__WHAT IS NEEDED__. After locating the line that contains "Starting binder, 75" in the records below, write out exactly that line and each line after it through the one that contains "Structure prediction before", and nothing else.

__RAW DATA__.

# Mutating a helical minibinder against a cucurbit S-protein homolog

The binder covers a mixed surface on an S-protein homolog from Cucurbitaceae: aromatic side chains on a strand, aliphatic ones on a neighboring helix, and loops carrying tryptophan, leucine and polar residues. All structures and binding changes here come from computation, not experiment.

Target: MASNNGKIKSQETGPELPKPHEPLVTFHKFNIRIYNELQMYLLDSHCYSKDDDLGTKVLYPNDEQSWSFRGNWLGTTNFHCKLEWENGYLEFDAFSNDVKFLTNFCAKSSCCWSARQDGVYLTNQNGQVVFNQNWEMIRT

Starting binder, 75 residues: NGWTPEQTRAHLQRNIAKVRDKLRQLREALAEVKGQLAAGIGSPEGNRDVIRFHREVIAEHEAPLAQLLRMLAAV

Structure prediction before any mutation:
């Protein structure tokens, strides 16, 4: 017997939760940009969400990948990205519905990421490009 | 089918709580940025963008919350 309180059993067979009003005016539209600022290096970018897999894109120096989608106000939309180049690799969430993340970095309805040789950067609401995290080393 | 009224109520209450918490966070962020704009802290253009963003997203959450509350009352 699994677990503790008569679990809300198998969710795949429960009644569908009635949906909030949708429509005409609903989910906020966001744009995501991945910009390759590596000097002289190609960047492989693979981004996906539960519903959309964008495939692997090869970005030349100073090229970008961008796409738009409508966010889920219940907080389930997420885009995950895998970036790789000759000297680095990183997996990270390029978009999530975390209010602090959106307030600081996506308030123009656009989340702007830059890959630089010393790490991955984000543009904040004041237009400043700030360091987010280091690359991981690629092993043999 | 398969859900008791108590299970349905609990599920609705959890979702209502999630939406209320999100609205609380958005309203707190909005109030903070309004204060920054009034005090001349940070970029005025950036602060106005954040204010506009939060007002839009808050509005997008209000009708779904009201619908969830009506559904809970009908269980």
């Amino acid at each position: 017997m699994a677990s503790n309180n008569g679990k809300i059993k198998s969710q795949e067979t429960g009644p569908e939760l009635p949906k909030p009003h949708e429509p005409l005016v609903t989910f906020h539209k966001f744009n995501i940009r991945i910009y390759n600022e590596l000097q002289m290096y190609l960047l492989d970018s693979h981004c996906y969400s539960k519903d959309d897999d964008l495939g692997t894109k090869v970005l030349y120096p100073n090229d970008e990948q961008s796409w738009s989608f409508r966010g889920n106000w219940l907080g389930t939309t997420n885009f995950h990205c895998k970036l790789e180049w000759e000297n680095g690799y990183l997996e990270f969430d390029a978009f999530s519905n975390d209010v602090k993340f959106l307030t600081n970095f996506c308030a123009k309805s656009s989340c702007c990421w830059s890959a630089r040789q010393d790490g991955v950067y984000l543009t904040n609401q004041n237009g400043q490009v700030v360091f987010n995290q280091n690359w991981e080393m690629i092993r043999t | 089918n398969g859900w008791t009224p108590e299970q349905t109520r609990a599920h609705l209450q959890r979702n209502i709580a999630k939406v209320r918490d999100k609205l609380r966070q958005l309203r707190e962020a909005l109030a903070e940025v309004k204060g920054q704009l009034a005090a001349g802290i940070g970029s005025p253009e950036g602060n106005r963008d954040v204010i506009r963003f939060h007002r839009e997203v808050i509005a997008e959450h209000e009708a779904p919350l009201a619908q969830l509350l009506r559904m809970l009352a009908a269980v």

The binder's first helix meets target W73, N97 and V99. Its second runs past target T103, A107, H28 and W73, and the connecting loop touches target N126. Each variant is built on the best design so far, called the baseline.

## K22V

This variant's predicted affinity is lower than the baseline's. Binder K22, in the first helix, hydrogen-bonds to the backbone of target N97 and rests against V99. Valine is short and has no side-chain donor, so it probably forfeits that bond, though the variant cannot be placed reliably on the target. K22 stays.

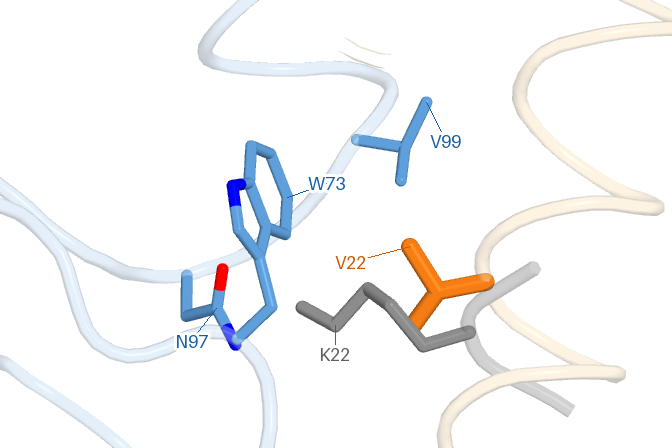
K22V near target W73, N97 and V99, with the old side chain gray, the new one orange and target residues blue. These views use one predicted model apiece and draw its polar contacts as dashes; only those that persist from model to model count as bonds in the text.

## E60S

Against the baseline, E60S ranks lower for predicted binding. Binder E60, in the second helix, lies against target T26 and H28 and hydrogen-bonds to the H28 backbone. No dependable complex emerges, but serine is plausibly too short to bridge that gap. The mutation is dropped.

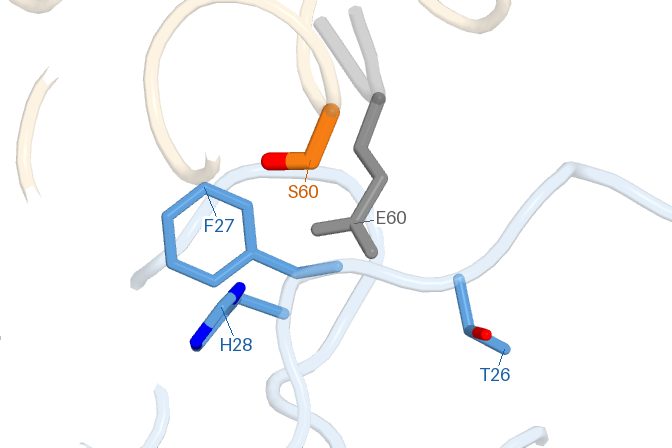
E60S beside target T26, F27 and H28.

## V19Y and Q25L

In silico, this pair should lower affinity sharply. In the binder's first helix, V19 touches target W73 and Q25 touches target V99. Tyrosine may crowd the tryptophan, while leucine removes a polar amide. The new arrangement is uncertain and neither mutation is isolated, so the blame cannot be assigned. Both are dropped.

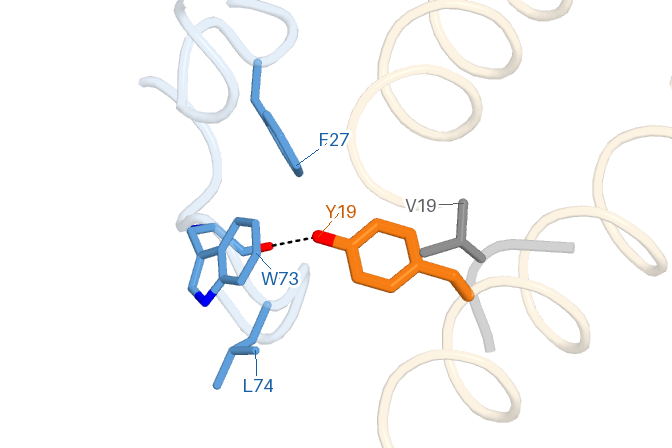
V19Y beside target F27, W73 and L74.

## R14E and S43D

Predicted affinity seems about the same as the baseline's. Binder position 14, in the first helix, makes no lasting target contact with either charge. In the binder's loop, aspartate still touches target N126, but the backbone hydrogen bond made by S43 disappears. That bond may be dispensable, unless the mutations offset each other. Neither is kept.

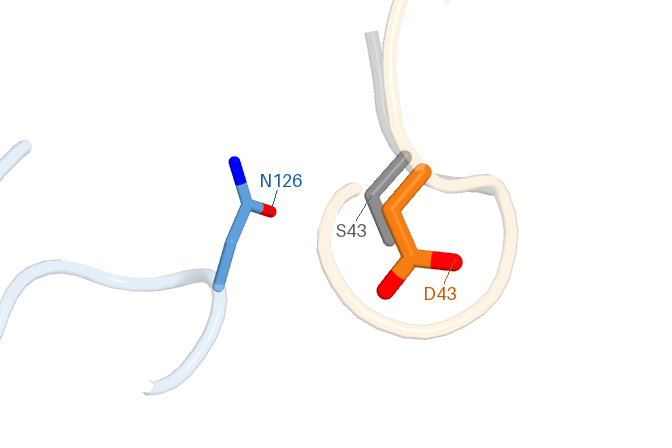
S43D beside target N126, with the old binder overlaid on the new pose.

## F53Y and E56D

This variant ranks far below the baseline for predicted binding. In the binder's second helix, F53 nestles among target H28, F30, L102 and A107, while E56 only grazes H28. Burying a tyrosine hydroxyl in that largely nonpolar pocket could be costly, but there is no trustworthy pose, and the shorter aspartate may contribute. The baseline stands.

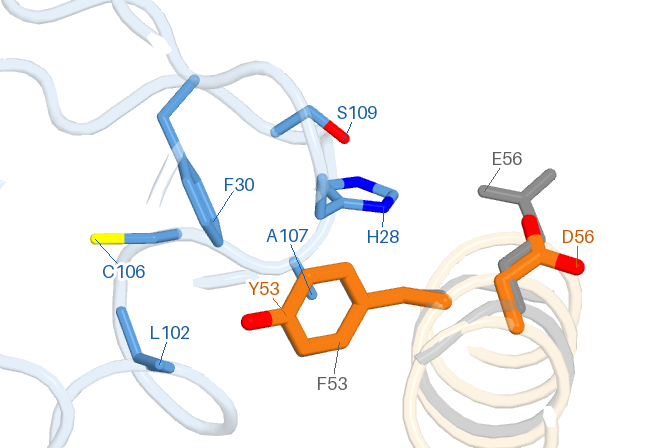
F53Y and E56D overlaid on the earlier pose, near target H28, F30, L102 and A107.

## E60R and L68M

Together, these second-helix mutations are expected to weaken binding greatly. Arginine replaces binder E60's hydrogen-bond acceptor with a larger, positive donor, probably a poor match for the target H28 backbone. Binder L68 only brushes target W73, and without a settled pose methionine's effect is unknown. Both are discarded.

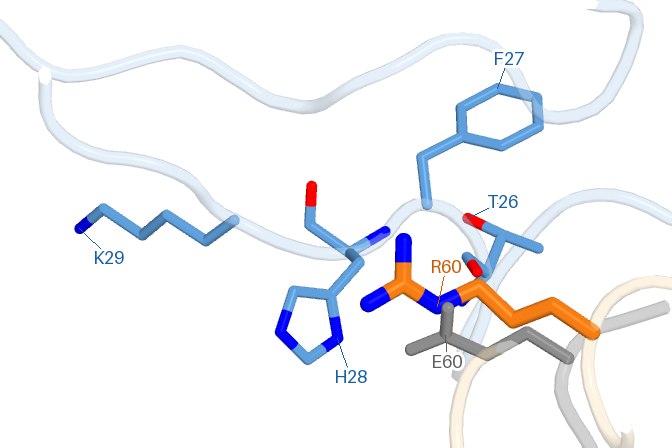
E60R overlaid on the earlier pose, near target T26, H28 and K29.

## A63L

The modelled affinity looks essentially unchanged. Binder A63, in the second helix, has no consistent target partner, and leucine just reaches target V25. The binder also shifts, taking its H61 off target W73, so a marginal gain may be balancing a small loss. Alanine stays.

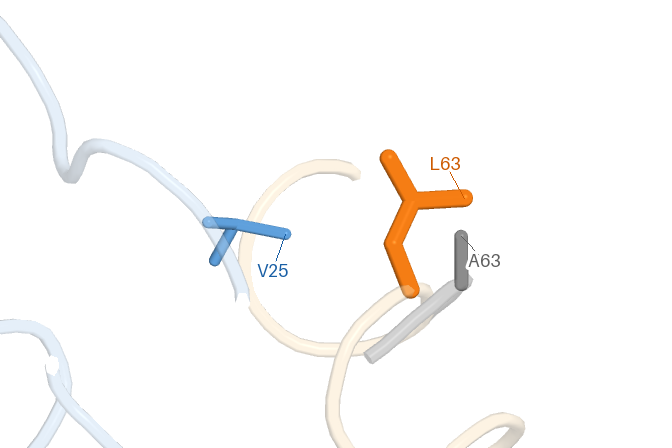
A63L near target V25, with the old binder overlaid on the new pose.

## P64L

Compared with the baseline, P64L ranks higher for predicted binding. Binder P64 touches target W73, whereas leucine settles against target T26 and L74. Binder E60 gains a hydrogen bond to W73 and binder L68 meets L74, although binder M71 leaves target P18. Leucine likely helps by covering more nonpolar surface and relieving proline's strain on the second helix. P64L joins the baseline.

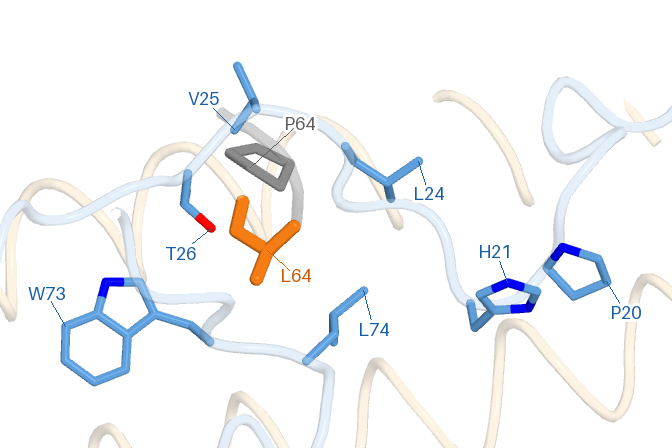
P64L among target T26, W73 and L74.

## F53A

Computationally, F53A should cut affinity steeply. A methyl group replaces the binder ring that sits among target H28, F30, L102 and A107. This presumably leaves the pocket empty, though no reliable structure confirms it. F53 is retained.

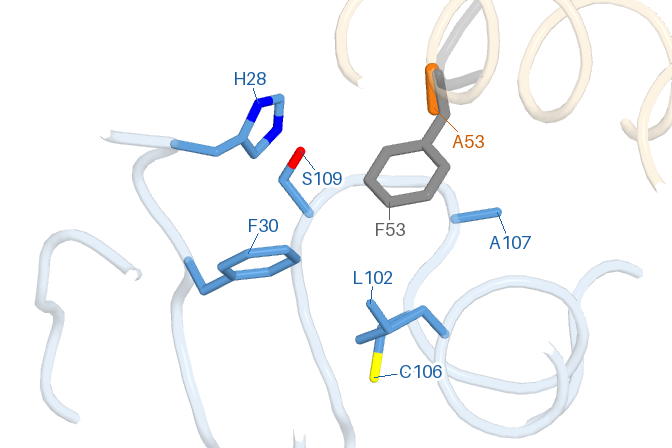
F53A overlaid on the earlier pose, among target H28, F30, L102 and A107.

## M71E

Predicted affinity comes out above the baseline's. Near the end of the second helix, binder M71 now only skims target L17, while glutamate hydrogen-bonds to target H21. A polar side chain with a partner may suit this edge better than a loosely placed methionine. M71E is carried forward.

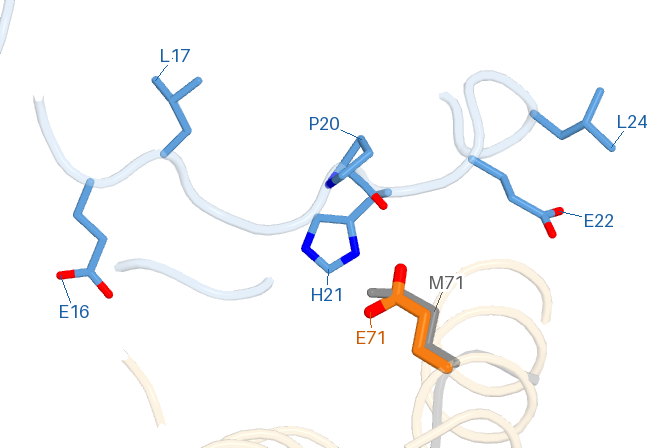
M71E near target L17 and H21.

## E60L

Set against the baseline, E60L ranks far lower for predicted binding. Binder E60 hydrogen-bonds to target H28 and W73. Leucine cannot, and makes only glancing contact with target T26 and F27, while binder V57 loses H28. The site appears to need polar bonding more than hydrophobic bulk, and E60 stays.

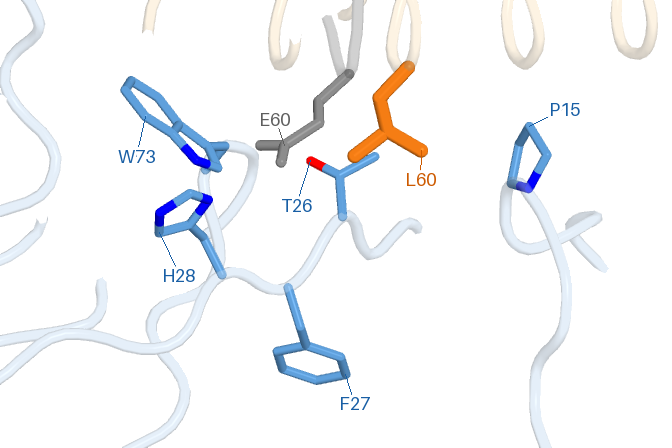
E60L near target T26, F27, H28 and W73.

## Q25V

__SOLVED EXERCISE__.
Starting binder, 75 residues: NGWTPEQTRAHLQRNIAKVRDKLRQLREALAEVKGQLAAGIGSPEGNRDVIRFHREVIAEHEAPLAQLLRMLAAV

Structure prediction before any mutation:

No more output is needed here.